完后,苏澜把十六张画像交给了潘坤:“潘县令,这些人死得不明不白,我画了画像,编了号码。若是有人来寻,可以按照画像和号码找到尸骨。凡是来认尸的,都要调查背景!”
潘坤连声答应,交待书吏白现经办。

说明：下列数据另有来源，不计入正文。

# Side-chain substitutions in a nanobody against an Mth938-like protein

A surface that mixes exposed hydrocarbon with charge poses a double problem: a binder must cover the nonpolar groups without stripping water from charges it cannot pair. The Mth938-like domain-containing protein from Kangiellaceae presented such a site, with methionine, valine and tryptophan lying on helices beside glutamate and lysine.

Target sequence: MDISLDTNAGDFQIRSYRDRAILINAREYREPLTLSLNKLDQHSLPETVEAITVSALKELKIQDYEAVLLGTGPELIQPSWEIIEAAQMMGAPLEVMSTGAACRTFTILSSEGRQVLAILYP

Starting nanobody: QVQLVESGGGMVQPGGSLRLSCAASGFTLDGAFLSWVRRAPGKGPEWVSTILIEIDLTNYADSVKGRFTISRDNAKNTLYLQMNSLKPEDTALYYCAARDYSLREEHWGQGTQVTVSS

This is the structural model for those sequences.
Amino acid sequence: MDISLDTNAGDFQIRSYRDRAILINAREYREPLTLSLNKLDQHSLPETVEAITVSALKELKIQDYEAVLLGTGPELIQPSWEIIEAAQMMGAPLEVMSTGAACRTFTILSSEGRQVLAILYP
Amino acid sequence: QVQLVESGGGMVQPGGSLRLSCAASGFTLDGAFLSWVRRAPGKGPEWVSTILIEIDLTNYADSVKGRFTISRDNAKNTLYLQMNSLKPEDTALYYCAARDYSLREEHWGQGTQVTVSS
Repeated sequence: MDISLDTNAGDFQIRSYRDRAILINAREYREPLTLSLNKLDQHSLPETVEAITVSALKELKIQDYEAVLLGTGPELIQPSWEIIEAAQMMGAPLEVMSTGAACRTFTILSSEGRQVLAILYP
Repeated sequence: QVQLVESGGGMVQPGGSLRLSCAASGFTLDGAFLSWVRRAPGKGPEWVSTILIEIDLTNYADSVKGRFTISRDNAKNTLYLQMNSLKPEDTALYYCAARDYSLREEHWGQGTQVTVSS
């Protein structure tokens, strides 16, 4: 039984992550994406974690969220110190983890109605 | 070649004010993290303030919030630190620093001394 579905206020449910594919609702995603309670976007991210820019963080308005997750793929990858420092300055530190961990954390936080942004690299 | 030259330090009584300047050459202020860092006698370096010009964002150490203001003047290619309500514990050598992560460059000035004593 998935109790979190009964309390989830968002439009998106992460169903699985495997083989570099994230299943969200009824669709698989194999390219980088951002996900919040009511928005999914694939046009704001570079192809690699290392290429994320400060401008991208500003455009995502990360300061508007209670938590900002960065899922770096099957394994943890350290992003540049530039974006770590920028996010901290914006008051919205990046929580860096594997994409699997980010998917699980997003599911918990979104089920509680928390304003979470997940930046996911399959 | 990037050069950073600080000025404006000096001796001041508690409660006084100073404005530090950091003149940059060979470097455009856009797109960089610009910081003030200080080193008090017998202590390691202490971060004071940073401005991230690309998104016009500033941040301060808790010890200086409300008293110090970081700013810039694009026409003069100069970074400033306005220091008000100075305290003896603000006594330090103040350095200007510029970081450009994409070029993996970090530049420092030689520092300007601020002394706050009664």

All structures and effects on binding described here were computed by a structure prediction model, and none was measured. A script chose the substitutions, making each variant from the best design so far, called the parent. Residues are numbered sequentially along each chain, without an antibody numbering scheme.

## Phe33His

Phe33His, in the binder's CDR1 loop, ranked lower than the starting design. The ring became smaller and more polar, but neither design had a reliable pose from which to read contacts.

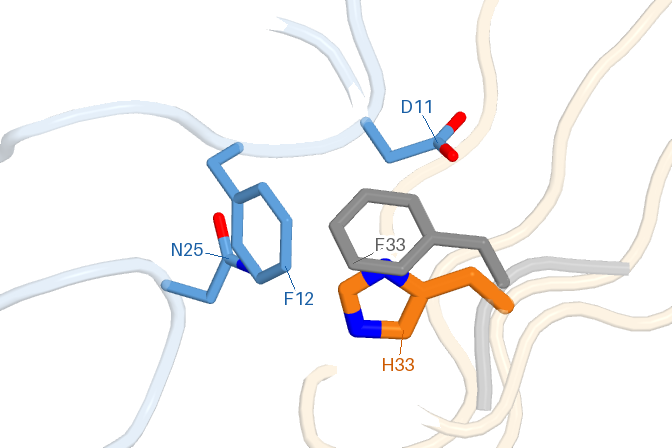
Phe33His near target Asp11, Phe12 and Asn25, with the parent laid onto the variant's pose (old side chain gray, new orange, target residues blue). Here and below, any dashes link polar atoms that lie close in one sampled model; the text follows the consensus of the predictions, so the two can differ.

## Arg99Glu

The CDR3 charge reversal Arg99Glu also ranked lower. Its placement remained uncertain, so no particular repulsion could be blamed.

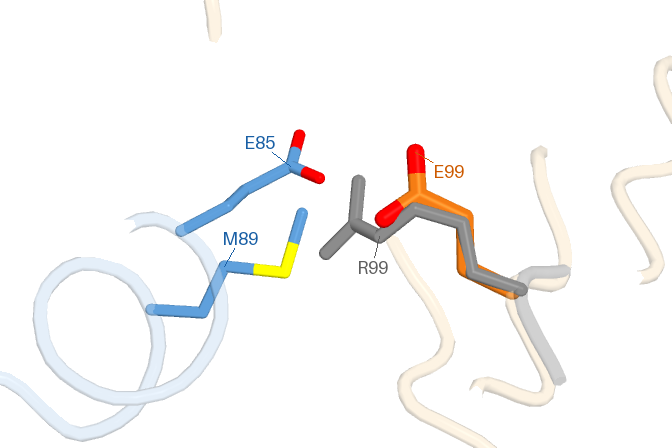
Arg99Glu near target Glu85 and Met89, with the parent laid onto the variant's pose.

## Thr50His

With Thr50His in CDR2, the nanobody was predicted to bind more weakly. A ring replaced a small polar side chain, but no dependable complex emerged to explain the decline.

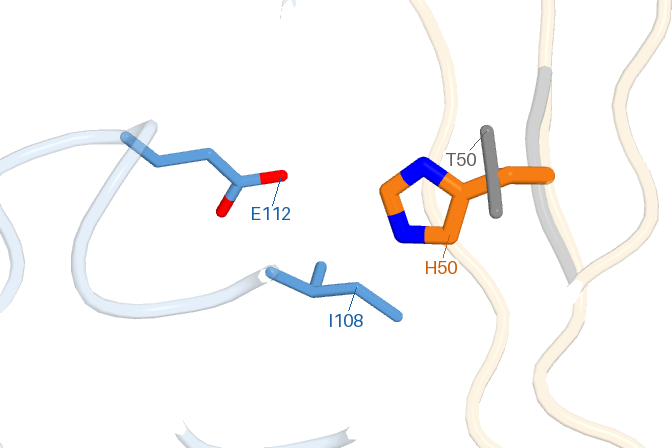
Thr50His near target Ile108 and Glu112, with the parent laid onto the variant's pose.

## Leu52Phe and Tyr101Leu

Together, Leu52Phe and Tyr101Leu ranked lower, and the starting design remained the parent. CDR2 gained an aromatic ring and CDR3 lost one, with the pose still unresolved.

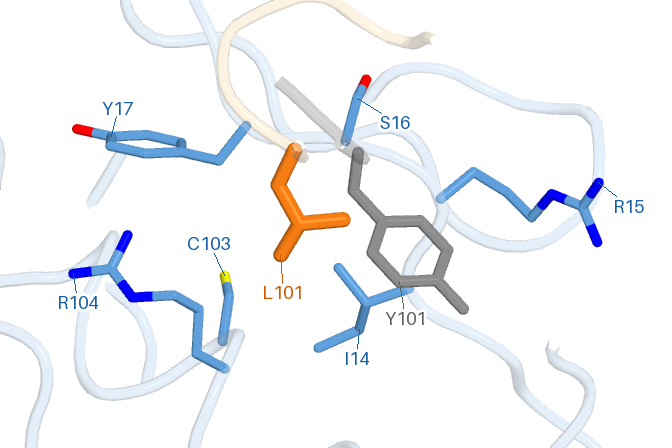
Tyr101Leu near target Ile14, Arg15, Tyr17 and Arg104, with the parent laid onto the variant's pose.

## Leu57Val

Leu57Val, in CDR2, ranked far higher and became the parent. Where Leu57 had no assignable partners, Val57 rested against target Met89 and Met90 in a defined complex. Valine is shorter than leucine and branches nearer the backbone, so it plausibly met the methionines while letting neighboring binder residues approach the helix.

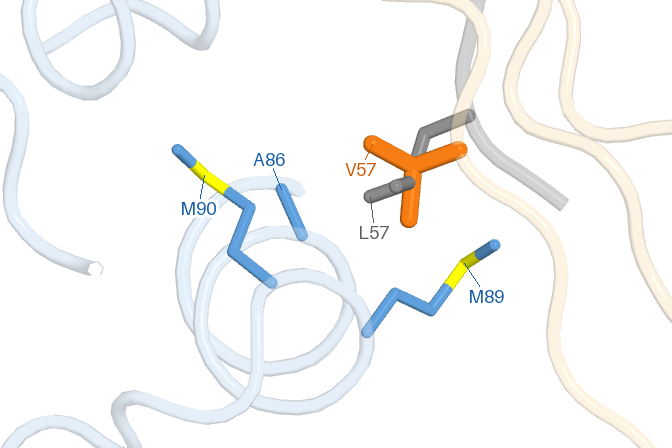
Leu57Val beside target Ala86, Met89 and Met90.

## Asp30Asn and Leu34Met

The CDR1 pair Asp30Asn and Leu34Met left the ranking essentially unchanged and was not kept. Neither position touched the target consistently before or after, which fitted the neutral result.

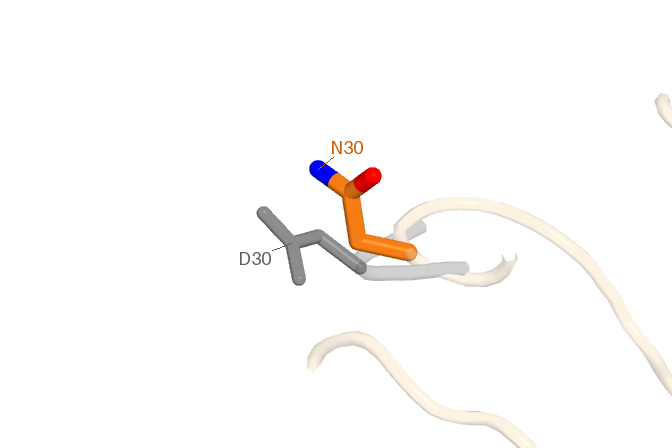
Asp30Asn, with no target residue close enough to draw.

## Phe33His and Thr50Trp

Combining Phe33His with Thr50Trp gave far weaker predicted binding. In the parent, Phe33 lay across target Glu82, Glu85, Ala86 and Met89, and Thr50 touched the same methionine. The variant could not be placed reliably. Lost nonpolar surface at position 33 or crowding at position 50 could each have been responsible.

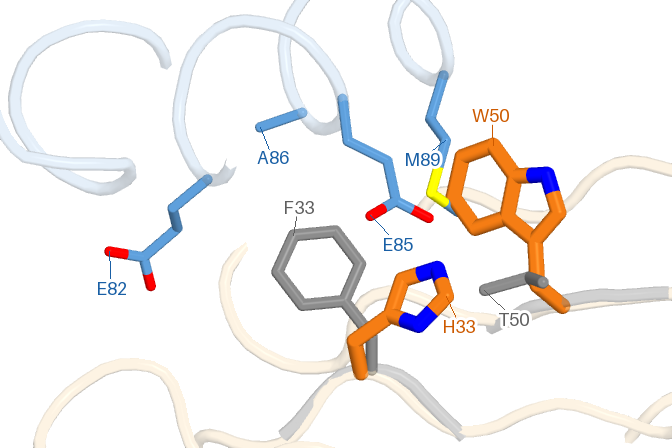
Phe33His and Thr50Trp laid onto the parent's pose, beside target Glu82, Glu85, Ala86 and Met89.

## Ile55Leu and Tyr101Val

在不为人注意的衣袖内,潘坤的手指攥得都发白了,尤其那不能自由伸展的右手手掌,指甲把掌心的伤疤处都抠出了血。
苏澜一行走后,潘坤极力控制住自己的情绪,回到后宅,喝退婆子、丫鬟,对夫人道:“怎么得了,那十六个尸体中,竟然有四个是通儿和珧儿从京城带回来的小厮!”
夫人黄氏还不知道厉害,她关心的是另外一个问题:“奇怪,这些人怎么会淹死?那石筑的水道不是轻轻松松就可以过人么?”
“听说,是县主在石筑水道口暗设机关,装了铁门!”潘坤忽然愣住,问道,“你怎么知道那石筑的水道可以轻松过人?”
“我那日无意中听陶家两个公子跟通儿和珧儿说,只要通水性,可以从那里轻松进出堆福城……”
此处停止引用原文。